問1 馬が逃げたり、息子が落馬したりといった不幸な出来事が起こるたびに、老人が「此れ何遽福と為らざらんや(これが福とならないとどうして言えようか)」と述べたのはなぜか。最も適当なものを選べ。

  1. 不幸な出来事も、見方を変えれば必ず良い面があると信じていたから。
  2. 占術によって、この後には必ず良いことが起こると予見していたから。
  3. 人生における幸運と不運は、常に変化し続けるもので、今の出来事だけで一喜一憂すべきではないと考えていたから。
  4. 人々を慰めるために、あえて事態を楽観的に語っていたから。
  5. 不幸な出来事を嘆いても仕方がないので、強がって平気なふりをしていたから。

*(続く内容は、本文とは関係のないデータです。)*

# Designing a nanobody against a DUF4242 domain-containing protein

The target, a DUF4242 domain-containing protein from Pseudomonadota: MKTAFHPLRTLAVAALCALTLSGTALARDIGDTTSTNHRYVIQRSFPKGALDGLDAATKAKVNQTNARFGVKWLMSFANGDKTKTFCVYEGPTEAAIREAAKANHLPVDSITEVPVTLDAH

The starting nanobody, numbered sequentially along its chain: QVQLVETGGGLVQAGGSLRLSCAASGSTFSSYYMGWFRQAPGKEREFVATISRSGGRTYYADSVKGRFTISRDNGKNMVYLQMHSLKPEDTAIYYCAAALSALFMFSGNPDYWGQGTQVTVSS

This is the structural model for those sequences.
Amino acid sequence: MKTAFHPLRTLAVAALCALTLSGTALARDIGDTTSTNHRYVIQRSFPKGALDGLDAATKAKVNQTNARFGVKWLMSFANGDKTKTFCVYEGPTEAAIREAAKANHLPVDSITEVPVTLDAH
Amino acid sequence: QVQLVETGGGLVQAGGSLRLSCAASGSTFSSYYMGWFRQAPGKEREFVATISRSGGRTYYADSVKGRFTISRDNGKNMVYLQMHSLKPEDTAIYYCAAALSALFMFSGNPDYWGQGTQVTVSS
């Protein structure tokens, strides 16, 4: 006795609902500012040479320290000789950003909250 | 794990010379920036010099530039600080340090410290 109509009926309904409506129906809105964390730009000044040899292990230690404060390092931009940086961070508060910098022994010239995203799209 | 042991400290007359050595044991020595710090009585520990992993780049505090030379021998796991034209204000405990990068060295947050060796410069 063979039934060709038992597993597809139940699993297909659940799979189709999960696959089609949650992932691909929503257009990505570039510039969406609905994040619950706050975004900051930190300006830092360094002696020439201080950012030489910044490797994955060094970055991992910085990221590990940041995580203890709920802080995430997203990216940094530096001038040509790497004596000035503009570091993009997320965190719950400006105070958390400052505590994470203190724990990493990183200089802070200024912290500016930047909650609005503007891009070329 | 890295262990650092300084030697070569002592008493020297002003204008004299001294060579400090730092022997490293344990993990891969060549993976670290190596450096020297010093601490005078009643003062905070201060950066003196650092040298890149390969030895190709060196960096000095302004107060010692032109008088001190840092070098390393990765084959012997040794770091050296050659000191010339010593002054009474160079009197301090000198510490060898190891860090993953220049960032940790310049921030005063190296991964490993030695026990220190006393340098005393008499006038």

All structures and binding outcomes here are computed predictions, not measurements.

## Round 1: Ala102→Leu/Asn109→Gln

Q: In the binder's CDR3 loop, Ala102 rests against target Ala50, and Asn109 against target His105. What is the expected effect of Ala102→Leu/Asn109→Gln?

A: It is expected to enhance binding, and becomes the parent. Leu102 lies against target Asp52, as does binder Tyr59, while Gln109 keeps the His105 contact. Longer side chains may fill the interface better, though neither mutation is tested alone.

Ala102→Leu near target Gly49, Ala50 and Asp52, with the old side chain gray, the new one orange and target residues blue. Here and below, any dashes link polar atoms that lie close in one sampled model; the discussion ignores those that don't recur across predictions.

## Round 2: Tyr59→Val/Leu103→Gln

問2 この物語全体が示している、人生観や教訓として最も適当なものは何か。

  1. 不幸の裏には必ず幸運が隠されており、何事も前向きに捉えるべきだ。
  2. 幸運は長続きせず、必ず不幸が訪れるので、幸運な時ほど油断してはならない。
  3. 人間の目先の判断では、何が幸運で何が不運かは簡単にはわからず、禍福は予測できない形で移り変わるものである。
  4. 人生の幸不幸はすべて運命で決まっているので、人間はただそれを受け入れるしかない。
  5. 息子が足の骨を折ったおかげで戦争に行かずに済んだように、災いを転じて福となすためには知恵が必要である。
【正解と解説】

問1:正解 3

問2:正解 3

【覚えておきたい知識】

重要句法:反語形「何遽(なんぞ)~ざらんや」

重要単語

背景知識・思想:「塞翁が馬(さいおうがうま)」

出典は、前漢の淮南王・劉安が編纂させた思想書『淮南子(えなんじ)』人間訓。この物語から、「人生の幸不幸は予測がつかず、何が幸いして何が災いするかはわからない」ということのたとえとして使われる。「人間万事塞翁が馬(にんげんばんじさいおうがうま)」とも言う。一見不幸に思えることが幸福につながったり、その逆が起きたりする。そのため、目先の出来事に一喜一憂すべきではないという、道家的な無為自然の思想が根底にある。物事を長い目で見ることの重要性を示す教訓として、広く知られている。